## Assigned task
Beginning at the line that contains "5. Should I", reproduce the entries below exactly, ending with the line that contains "A49L with the target's Glu21 and Ile25.". Omit each picture.

◆ ◆ ◆

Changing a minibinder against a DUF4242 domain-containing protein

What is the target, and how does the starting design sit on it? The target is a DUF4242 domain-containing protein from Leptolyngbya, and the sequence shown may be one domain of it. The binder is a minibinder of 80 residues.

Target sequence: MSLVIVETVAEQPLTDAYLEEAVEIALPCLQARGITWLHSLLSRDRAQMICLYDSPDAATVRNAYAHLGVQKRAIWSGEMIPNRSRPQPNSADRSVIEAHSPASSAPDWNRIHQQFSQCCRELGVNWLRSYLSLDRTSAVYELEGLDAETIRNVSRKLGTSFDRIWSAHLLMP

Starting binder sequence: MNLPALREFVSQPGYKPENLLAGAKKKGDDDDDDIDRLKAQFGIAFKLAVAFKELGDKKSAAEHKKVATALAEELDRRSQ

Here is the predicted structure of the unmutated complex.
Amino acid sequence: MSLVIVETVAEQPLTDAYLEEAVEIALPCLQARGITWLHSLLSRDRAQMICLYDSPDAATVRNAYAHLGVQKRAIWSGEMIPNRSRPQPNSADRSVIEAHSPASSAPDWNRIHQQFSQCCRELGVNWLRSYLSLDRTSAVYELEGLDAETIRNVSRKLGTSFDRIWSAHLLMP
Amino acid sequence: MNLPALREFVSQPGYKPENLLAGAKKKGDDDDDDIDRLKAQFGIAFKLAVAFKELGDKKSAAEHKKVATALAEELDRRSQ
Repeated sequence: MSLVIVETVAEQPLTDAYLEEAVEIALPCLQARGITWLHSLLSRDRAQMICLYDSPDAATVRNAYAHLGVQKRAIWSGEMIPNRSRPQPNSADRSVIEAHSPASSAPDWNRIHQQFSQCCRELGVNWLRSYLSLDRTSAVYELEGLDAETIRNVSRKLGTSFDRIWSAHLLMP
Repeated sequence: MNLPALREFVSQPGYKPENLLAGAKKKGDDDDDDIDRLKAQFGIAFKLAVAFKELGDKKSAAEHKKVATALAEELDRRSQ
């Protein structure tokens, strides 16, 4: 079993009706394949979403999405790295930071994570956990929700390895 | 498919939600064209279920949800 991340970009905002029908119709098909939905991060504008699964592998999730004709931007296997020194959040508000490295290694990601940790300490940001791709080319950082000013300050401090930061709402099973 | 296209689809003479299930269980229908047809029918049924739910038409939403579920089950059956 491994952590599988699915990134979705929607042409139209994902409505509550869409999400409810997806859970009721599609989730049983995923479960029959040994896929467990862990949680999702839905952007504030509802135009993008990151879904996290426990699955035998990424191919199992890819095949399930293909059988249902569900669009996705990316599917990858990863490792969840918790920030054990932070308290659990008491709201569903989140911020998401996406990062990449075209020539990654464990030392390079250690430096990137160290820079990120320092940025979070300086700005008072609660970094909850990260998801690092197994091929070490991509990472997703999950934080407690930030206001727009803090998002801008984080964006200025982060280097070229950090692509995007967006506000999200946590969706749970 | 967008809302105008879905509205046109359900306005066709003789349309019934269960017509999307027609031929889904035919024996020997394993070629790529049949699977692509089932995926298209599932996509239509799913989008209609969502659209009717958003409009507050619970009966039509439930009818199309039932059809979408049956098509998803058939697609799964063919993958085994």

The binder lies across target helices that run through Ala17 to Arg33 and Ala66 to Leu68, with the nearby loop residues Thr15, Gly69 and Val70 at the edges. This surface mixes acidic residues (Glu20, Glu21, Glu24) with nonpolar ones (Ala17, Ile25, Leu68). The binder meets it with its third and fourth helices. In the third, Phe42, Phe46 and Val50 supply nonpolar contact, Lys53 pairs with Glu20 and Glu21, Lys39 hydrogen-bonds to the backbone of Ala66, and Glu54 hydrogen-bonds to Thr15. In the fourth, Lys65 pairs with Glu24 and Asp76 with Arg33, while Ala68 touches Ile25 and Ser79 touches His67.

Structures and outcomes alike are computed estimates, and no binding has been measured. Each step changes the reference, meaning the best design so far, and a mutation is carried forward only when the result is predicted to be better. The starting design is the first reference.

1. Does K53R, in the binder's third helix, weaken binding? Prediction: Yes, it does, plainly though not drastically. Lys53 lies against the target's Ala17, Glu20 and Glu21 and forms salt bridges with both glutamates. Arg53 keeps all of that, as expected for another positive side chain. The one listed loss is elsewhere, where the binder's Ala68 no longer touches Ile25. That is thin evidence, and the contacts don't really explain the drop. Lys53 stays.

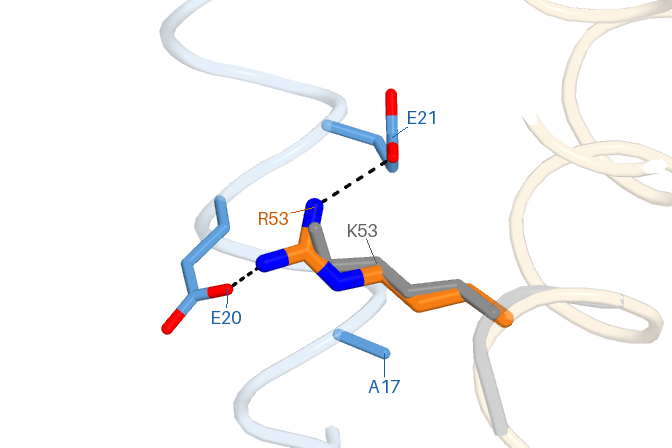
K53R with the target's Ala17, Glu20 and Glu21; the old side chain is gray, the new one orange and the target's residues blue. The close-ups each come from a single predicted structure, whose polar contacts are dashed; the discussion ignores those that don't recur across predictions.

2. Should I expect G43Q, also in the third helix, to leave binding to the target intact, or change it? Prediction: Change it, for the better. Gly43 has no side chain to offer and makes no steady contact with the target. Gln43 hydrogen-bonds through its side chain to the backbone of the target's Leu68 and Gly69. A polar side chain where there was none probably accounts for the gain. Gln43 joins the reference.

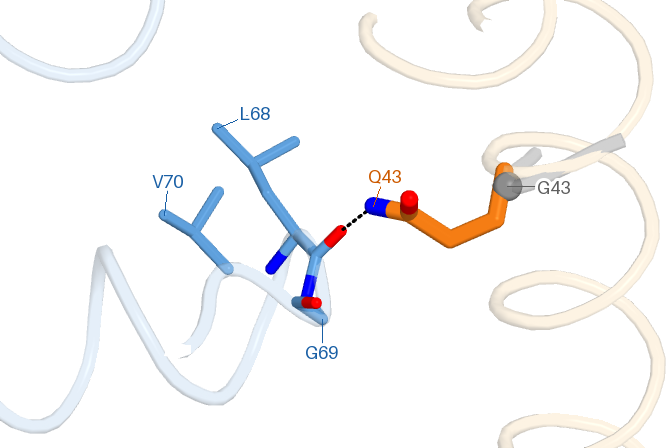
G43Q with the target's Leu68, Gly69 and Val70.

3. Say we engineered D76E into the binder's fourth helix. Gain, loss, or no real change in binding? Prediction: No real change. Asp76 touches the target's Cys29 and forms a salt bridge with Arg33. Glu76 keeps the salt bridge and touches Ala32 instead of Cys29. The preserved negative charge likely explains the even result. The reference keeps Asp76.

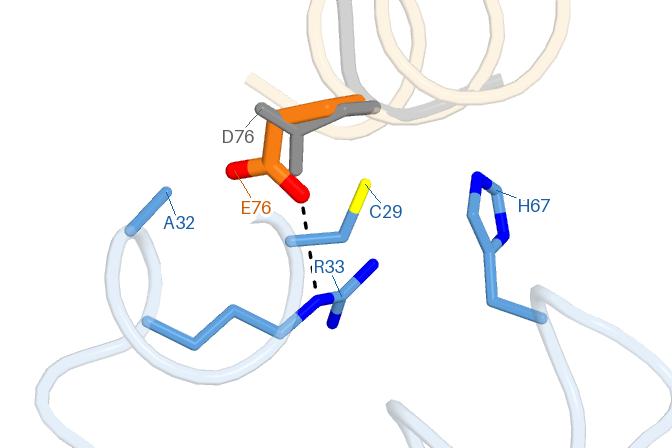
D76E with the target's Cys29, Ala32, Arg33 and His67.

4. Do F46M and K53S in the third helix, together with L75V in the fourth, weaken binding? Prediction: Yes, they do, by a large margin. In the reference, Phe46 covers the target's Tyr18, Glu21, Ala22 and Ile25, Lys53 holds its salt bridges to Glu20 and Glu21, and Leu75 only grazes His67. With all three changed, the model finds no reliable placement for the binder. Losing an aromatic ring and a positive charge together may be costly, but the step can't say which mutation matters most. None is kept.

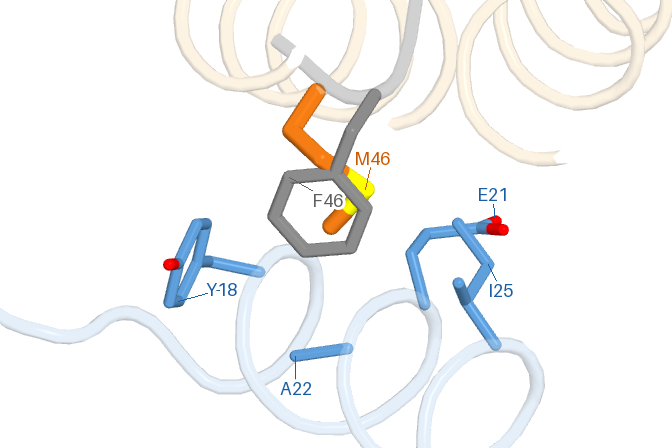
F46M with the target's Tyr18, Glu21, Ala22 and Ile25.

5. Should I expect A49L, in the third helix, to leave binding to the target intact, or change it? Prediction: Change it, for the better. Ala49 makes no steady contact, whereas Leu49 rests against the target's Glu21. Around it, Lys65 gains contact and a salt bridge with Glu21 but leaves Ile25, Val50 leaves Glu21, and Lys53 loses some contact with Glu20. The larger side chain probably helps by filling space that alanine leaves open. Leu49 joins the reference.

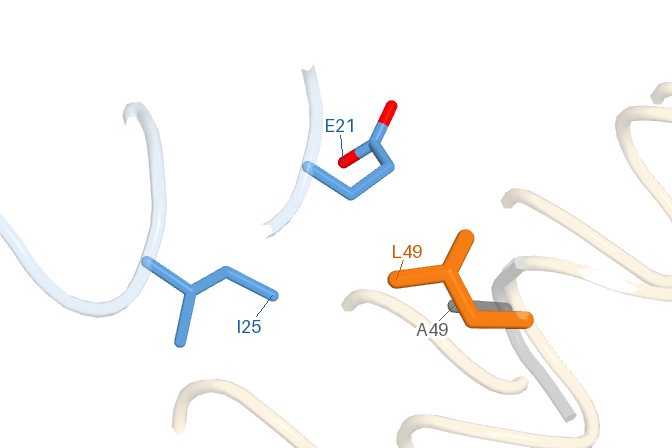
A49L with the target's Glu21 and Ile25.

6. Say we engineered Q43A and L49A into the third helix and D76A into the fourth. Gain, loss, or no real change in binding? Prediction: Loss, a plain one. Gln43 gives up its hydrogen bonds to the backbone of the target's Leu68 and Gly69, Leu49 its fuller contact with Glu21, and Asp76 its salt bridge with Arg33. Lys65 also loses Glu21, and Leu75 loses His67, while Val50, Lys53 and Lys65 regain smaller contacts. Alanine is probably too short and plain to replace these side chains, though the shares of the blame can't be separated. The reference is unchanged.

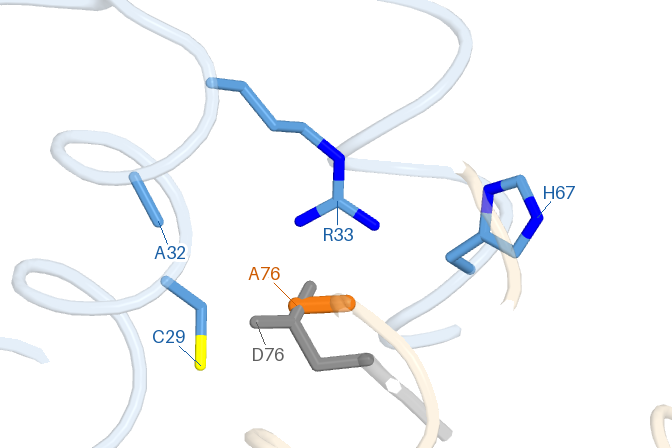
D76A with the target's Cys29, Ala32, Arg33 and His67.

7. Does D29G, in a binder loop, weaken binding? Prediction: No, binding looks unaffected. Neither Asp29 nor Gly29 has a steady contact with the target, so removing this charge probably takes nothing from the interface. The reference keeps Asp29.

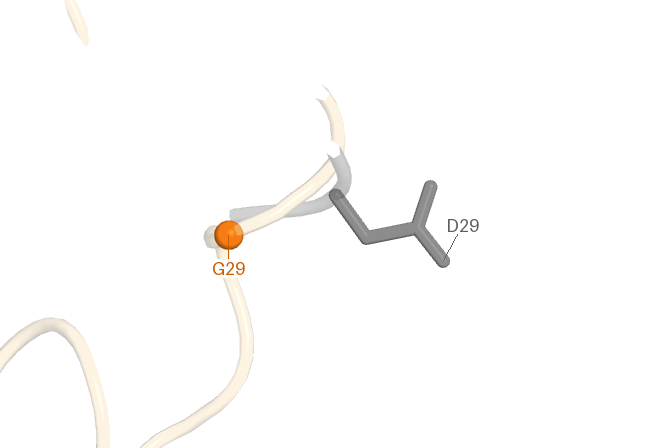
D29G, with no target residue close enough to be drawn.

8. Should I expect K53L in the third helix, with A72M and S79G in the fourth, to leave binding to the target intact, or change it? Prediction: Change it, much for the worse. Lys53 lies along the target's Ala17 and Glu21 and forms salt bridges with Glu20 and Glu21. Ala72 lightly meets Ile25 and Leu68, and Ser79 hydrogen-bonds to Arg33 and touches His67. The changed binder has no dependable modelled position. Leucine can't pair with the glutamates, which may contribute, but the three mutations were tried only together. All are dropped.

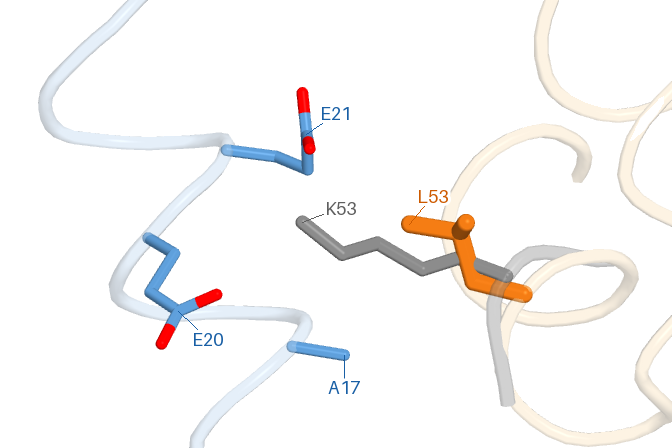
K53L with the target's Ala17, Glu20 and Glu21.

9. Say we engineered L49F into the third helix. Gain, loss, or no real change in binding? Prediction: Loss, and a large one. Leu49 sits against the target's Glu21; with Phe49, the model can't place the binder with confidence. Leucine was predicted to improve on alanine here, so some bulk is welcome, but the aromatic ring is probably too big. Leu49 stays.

◆ ◆ ◆

## Completed task
5. Should I expect A49L, in the third helix, to leave binding to the target intact, or change it? Prediction: Change it, for the better. Ala49 makes no steady contact, whereas Leu49 rests against the target's Glu21. Around it, Lys65 gains contact and a salt bridge with Glu21 but leaves Ile25, Val50 leaves Glu21, and Lys53 loses some contact with Glu20. The larger side chain probably helps by filling space that alanine leaves open. Leu49 joins the reference.

A49L with the target's Glu21 and Ile25.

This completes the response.